PROBLEM DESCRIPTION - State the number of lines below in which the word "Repeated" appears. Nothing else belongs in the answer.

Entries taken from a collection -
---

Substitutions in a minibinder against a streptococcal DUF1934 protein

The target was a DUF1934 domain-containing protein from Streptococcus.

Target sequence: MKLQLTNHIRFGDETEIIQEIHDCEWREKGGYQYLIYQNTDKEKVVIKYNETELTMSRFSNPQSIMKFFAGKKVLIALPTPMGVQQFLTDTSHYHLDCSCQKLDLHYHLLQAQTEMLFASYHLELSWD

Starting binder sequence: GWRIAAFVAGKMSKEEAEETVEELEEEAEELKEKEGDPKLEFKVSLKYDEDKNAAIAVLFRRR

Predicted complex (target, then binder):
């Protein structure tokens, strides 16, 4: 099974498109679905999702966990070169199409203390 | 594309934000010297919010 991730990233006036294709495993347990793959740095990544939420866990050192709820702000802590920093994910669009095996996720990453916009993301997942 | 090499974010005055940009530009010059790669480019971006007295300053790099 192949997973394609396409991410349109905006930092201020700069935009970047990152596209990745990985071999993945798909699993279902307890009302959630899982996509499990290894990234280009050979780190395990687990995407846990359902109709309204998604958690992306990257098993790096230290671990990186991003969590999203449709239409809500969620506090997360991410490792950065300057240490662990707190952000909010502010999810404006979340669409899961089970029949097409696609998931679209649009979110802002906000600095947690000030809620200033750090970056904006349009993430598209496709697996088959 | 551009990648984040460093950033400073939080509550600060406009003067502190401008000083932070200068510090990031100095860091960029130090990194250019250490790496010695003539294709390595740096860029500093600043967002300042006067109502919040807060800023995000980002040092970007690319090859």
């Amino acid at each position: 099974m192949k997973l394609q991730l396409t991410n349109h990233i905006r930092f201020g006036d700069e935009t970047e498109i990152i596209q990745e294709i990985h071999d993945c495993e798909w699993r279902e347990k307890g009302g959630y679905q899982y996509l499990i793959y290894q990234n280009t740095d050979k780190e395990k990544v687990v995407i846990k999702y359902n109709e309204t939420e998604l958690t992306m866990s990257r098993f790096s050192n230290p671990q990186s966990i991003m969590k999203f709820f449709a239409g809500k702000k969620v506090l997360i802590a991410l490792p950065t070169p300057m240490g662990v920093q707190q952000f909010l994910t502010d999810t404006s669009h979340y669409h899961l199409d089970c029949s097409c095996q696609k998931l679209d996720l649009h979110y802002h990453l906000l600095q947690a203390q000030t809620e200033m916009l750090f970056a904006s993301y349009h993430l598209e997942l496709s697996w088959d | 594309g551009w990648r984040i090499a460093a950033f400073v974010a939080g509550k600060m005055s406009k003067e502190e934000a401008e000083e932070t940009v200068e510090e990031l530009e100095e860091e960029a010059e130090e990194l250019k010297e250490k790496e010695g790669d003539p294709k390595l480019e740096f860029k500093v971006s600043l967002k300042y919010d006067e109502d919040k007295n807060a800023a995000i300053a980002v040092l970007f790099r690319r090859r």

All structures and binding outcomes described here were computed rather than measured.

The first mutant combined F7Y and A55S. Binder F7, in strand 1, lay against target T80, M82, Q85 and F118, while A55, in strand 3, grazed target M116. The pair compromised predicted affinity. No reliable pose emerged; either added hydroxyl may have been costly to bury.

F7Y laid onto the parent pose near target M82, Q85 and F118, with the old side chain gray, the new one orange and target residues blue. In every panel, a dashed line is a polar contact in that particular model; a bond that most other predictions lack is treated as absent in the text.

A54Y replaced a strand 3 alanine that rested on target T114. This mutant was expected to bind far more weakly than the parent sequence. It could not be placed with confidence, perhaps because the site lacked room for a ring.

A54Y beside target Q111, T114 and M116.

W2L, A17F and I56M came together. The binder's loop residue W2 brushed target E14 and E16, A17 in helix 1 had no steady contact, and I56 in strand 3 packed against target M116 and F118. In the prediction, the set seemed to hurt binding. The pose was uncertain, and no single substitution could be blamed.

---

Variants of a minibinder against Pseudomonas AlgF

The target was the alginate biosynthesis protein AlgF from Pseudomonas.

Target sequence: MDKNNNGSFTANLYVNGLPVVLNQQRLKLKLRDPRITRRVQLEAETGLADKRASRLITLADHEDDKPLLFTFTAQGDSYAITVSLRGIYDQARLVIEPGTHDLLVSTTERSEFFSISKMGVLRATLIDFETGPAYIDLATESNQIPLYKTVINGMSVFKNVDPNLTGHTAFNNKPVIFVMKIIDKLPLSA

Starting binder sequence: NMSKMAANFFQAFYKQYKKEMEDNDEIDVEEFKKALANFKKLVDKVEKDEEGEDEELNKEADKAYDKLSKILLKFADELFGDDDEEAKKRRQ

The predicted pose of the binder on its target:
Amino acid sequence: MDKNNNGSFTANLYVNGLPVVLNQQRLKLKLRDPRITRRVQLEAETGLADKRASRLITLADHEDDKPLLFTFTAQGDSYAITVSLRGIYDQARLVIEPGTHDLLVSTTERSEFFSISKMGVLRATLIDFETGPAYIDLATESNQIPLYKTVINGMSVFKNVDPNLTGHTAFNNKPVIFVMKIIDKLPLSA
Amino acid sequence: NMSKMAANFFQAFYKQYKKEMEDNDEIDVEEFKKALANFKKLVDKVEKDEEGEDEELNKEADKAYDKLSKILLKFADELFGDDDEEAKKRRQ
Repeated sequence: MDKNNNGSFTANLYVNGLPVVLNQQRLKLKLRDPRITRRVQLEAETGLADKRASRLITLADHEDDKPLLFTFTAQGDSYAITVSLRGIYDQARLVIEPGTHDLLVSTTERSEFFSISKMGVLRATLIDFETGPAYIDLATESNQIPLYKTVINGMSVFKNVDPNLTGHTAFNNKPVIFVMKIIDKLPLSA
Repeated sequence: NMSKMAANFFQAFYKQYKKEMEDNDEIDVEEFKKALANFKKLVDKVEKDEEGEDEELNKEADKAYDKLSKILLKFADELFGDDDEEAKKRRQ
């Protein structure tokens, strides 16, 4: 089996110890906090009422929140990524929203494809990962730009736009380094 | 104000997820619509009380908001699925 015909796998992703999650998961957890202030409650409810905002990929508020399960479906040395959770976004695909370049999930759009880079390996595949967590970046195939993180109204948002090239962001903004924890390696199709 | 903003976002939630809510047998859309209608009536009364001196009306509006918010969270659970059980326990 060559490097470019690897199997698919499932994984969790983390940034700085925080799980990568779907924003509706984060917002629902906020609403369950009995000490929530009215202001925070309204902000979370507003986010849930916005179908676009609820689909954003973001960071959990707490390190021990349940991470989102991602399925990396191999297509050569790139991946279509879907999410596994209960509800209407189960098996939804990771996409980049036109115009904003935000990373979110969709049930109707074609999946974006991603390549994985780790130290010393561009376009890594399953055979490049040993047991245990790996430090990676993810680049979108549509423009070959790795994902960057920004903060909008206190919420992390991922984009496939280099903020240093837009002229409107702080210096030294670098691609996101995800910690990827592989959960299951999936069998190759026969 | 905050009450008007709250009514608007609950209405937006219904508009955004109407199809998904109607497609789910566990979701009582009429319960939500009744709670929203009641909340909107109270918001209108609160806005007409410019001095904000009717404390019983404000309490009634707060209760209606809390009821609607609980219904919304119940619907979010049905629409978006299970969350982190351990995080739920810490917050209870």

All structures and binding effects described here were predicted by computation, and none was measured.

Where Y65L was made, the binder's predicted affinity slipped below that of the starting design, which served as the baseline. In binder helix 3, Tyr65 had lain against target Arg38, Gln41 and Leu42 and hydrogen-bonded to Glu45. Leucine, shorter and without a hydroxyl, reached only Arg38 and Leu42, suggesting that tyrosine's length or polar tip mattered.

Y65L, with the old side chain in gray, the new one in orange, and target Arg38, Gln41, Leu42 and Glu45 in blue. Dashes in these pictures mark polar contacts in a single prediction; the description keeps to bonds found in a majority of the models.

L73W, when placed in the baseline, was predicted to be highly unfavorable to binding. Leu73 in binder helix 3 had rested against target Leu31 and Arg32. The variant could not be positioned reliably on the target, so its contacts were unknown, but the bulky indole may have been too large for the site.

---

RESPONSE - 2